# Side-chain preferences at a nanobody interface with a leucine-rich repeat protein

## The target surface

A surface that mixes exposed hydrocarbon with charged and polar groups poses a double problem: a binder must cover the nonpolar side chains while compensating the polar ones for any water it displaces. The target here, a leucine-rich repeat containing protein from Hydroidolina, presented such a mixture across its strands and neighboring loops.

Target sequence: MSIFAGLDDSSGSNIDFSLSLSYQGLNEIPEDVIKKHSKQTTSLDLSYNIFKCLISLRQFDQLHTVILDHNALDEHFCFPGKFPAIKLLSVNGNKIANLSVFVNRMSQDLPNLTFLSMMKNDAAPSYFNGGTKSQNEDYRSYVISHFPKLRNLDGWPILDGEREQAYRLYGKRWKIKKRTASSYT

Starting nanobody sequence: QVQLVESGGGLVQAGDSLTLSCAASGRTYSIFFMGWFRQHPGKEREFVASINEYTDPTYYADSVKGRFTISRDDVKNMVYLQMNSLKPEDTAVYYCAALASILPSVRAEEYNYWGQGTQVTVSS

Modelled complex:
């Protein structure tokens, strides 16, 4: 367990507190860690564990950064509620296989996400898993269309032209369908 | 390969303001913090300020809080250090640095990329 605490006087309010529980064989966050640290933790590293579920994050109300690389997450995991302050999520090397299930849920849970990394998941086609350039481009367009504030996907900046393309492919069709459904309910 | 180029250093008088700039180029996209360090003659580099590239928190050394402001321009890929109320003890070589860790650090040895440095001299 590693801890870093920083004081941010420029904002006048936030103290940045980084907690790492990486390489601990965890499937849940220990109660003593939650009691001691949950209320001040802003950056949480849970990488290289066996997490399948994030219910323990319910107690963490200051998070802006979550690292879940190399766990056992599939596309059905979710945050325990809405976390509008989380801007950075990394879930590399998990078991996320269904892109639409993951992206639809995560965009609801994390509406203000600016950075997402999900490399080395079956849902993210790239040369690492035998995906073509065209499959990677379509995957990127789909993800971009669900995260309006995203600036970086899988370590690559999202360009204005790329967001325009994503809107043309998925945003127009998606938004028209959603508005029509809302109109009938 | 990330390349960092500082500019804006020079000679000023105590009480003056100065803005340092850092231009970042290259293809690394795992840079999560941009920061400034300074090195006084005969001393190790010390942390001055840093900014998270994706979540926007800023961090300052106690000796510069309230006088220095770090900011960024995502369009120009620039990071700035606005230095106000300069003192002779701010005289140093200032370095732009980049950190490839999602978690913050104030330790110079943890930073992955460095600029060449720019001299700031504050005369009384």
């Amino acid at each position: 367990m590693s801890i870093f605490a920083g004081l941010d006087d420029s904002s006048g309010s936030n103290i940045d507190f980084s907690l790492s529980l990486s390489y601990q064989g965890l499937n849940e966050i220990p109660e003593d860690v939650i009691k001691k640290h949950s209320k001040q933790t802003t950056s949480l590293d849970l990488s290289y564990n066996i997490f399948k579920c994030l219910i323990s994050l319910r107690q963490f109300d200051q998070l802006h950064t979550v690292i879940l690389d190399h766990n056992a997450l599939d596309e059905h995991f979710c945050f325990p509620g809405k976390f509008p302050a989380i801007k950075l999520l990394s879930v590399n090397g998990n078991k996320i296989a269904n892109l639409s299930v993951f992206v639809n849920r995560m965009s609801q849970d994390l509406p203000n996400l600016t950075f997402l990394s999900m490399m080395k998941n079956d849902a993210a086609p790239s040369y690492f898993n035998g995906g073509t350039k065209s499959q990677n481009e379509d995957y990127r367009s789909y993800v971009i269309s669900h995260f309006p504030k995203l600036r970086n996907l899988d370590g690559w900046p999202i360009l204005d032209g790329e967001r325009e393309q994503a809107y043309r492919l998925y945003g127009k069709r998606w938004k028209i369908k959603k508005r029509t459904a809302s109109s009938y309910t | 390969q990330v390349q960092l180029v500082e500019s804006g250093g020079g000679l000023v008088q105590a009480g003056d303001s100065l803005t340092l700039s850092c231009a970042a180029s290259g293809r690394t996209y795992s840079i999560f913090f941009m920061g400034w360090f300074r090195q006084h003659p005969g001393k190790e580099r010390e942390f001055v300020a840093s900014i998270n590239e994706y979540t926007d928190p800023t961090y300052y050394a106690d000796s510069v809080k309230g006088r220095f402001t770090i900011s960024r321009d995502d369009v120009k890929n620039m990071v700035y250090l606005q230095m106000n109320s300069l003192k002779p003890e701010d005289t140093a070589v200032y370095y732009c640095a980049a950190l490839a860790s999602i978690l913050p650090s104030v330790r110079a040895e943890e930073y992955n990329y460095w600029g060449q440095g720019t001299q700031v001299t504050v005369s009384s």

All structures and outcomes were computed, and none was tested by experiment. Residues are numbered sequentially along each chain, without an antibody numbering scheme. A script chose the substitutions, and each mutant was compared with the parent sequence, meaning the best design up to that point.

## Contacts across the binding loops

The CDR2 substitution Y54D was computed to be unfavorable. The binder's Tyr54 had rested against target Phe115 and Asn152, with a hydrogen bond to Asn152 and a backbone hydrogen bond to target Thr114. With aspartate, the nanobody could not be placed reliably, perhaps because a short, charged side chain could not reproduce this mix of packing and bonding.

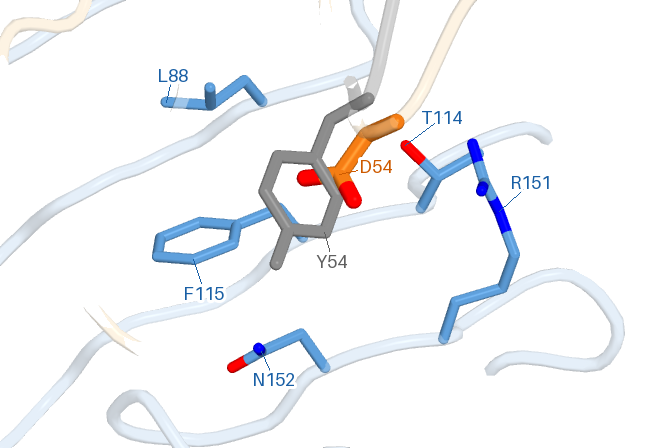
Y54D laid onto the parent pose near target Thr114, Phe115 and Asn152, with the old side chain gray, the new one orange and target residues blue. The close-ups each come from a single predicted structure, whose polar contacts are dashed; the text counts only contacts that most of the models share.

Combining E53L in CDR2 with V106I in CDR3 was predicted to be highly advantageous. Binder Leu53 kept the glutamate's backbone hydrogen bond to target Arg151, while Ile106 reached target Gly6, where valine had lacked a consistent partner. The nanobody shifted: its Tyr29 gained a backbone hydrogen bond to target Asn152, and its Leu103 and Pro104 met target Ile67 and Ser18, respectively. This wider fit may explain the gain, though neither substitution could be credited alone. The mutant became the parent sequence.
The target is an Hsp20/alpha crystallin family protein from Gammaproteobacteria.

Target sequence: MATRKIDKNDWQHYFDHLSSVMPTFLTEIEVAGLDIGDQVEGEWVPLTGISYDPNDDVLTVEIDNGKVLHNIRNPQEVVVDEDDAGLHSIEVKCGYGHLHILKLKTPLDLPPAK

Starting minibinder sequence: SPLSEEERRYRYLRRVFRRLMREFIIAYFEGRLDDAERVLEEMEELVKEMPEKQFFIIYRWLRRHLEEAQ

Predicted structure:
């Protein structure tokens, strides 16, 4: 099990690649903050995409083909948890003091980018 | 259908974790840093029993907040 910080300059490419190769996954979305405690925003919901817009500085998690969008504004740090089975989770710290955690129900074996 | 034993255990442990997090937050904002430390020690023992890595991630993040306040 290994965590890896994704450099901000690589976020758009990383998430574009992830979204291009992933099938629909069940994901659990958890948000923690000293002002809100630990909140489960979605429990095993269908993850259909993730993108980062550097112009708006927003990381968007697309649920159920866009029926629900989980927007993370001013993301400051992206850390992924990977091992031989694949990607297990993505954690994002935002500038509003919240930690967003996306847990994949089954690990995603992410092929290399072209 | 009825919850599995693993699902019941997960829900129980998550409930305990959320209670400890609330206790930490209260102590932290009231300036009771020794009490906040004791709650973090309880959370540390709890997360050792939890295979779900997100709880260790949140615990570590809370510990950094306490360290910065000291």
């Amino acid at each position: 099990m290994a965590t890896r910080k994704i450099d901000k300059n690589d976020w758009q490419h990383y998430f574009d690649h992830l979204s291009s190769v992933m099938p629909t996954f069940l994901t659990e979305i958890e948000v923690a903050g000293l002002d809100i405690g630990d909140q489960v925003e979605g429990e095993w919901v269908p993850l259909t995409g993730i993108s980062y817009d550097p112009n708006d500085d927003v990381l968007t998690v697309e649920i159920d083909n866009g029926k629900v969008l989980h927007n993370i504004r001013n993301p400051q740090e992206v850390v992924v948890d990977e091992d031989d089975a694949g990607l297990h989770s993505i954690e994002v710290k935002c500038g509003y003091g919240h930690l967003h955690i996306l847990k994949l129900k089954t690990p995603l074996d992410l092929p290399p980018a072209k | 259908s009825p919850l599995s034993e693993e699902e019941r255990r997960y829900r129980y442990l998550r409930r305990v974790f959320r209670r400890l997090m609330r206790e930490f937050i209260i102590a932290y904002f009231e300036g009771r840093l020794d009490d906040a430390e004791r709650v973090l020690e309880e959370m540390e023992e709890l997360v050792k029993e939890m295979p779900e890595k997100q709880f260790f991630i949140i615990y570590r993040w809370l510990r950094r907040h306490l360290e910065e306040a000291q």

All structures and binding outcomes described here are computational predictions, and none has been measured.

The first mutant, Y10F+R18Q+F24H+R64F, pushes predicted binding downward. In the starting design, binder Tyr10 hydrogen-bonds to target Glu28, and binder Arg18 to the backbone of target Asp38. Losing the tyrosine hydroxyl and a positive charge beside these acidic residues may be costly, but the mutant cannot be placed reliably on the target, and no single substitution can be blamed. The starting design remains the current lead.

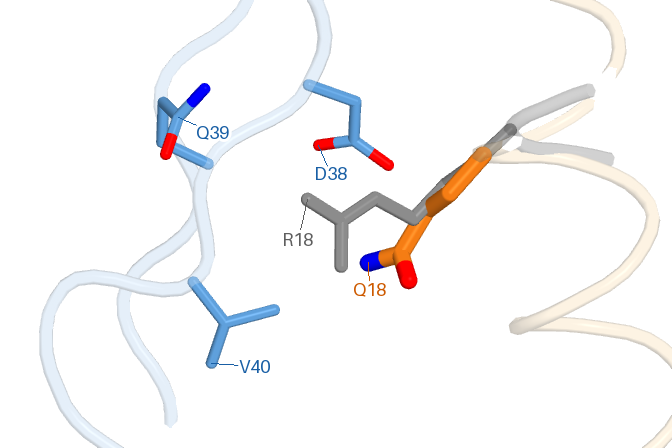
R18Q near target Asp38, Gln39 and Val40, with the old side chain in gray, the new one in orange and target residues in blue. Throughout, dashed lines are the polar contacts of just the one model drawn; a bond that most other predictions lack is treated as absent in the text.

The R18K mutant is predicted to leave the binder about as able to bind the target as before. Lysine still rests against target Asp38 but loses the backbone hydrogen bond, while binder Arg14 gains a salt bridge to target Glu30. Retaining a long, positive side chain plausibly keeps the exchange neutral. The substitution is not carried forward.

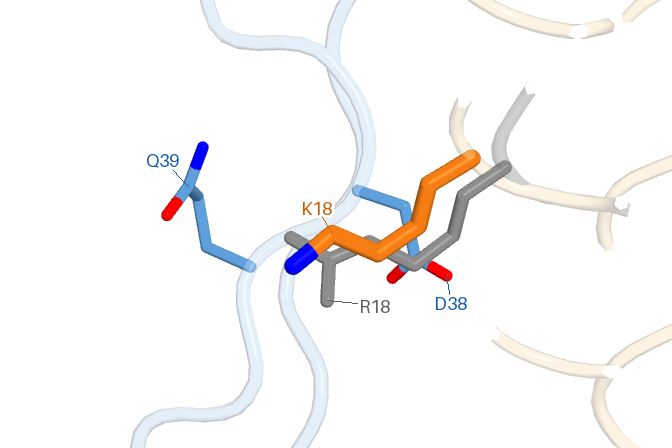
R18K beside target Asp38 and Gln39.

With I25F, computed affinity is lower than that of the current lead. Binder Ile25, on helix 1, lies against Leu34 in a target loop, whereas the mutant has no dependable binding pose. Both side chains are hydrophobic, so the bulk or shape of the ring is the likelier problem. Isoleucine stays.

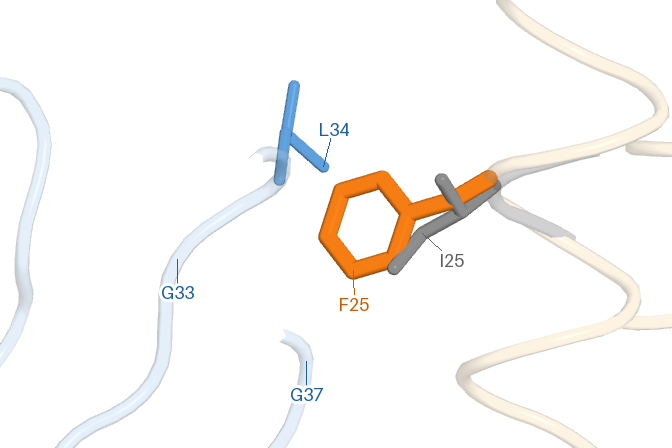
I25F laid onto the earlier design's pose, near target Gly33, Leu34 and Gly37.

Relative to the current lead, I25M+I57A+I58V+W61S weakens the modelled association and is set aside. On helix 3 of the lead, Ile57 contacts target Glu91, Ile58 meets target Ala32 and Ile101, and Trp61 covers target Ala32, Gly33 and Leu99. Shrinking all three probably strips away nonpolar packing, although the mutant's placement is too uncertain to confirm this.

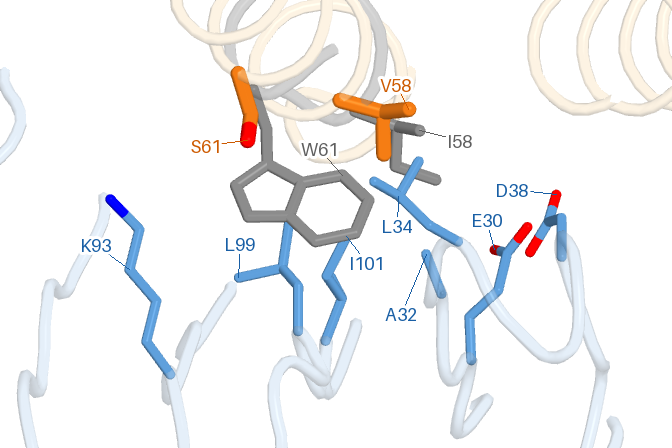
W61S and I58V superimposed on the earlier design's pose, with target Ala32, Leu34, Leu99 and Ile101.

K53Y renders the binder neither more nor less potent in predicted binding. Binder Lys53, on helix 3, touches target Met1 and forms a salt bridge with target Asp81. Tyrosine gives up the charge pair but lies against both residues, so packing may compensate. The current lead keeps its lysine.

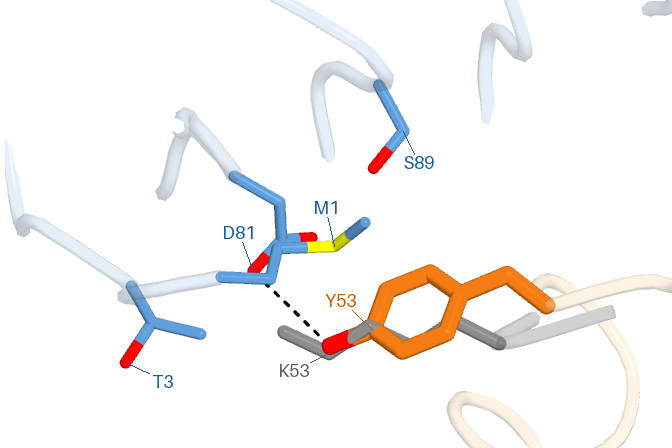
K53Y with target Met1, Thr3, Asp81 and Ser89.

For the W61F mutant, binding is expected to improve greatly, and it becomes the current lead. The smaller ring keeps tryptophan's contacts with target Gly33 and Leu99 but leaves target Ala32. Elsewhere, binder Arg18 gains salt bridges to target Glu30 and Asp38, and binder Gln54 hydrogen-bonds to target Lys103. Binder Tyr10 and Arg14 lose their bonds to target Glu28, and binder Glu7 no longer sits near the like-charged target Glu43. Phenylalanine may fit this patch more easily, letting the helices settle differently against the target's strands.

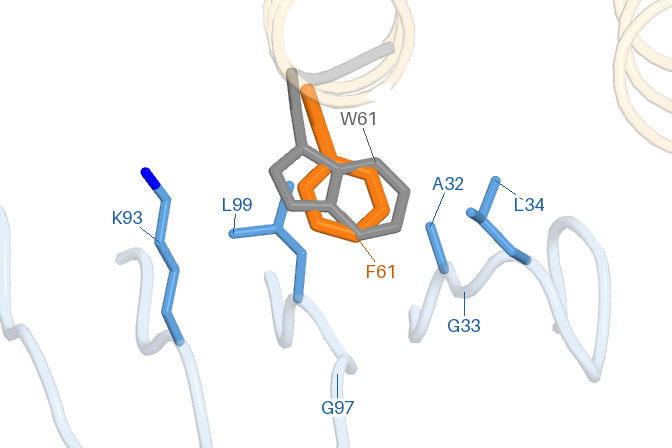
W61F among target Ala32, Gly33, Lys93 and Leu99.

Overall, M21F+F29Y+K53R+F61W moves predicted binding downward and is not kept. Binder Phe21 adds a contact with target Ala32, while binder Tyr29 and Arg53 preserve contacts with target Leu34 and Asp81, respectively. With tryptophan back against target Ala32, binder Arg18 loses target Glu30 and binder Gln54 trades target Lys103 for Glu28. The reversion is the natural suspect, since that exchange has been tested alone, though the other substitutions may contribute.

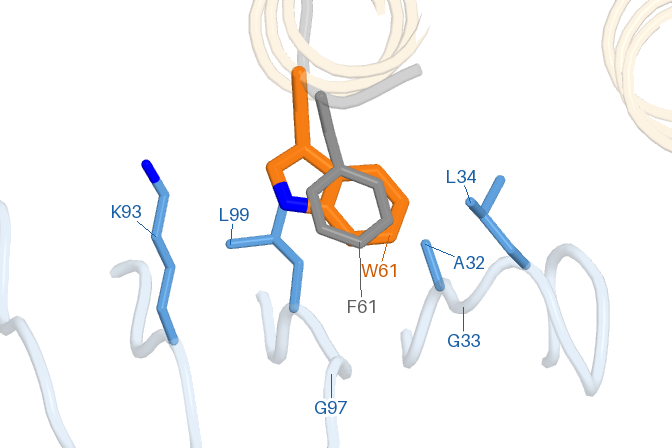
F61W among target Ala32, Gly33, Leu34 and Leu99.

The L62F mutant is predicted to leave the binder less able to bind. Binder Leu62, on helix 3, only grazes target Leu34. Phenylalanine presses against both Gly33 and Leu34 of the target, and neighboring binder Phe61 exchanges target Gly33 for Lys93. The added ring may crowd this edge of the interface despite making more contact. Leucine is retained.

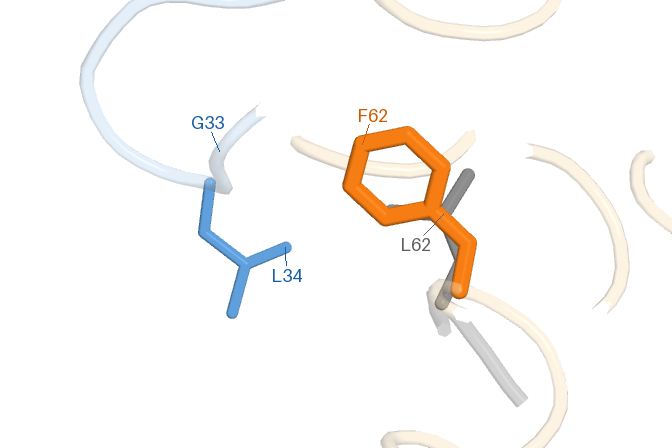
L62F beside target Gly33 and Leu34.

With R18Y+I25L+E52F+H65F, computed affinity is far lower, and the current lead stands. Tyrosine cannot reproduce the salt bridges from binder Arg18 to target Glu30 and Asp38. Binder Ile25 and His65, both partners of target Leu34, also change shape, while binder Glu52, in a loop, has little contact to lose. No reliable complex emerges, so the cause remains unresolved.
⁂
| EXERCISE BRIEF |
Your answer must be everything above from the line with "K53Y renders the" down to the line with "K53Y with target Met1, Thr3, Asp81 and Ser89.", word for word, and no pictures.

| WRITTEN ANSWER |
K53Y renders the binder neither more nor less potent in predicted binding. Binder Lys53, on helix 3, touches target Met1 and forms a salt bridge with target Asp81. Tyrosine gives up the charge pair but lies against both residues, so packing may compensate. The current lead keeps its lysine.

K53Y with target Met1, Thr3, Asp81 and Ser89.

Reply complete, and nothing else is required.